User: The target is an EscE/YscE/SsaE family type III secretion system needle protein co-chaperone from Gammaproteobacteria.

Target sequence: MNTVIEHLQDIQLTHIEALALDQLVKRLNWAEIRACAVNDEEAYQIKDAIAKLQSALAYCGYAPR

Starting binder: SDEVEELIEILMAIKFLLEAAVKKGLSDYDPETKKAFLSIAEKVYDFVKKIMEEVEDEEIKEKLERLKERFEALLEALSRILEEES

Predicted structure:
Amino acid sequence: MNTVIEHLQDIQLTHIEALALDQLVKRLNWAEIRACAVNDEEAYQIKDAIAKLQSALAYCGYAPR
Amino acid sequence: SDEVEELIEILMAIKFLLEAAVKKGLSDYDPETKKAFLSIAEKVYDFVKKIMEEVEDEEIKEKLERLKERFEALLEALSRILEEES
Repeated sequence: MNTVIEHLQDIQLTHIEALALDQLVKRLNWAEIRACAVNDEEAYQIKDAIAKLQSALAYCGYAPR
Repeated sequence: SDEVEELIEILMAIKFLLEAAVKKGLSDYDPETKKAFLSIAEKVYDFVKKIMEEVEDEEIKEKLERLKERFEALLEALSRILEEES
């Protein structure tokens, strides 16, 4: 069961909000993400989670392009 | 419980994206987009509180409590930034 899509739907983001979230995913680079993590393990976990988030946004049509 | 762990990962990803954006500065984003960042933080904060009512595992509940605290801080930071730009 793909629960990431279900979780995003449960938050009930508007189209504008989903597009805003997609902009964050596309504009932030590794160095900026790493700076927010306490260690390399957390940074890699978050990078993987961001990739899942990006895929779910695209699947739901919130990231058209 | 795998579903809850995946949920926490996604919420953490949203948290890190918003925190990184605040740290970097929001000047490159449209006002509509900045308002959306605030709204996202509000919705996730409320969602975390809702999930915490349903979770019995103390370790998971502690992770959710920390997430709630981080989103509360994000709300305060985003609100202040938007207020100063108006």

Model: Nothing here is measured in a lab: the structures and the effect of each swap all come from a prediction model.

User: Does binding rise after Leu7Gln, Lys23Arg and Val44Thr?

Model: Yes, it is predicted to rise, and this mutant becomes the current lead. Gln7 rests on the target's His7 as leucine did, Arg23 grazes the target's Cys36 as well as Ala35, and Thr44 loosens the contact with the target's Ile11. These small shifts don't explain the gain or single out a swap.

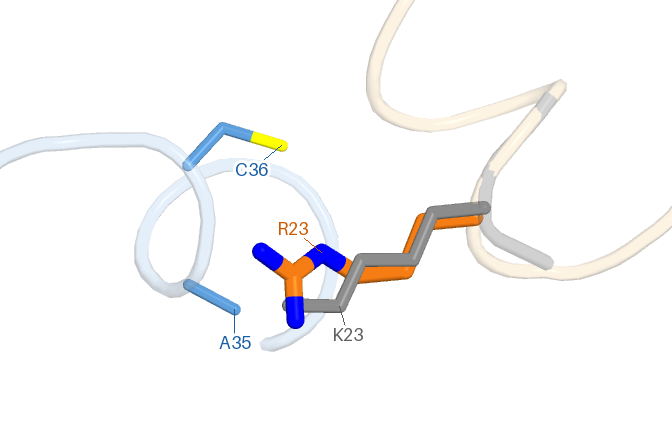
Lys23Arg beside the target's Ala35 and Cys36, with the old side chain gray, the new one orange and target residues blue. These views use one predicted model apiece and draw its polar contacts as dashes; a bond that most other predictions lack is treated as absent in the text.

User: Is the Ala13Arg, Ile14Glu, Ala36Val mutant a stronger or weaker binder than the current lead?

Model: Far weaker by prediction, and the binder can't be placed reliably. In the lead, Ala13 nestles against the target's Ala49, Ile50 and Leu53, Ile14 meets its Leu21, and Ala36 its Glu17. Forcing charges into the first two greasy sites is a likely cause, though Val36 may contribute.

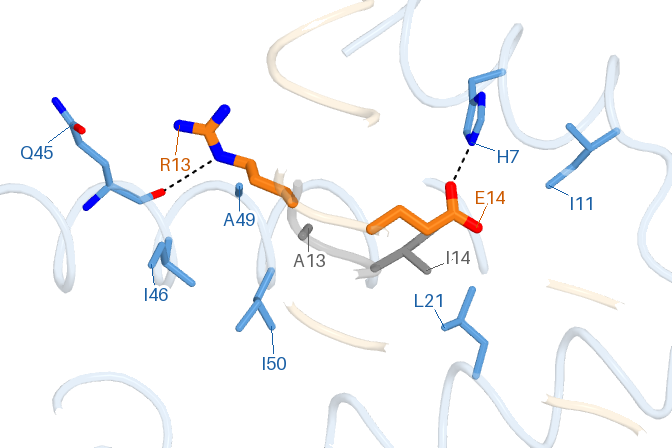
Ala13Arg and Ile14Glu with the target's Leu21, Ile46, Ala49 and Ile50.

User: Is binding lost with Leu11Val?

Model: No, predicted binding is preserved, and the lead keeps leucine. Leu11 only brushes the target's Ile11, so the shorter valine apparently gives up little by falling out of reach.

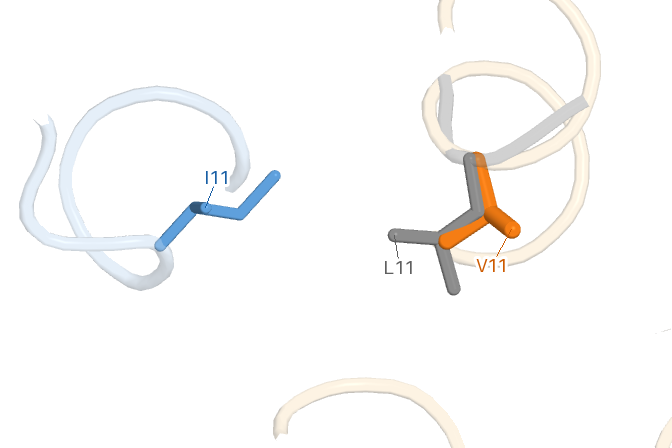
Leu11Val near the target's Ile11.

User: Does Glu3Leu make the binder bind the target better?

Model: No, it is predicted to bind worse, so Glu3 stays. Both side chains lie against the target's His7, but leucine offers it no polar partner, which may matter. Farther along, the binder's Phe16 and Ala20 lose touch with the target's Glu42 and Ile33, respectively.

=-=-=-=-=

→ TASK TO CARRY OUT:
What you return must be an exact retyping of the lines above starting at the line with "Lys23Arg beside the" and ending at the line with "User: Is the", and nothing besides.

→ FINISHED TASK:
Lys23Arg beside the target's Ala35 and Cys36, with the old side chain gray, the new one orange and target residues blue. These views use one predicted model apiece and draw its polar contacts as dashes; a bond that most other predictions lack is treated as absent in the text.

User: Is the Ala13Arg, Ile14Glu, Ala36Val mutant a stronger or weaker binder than the current lead?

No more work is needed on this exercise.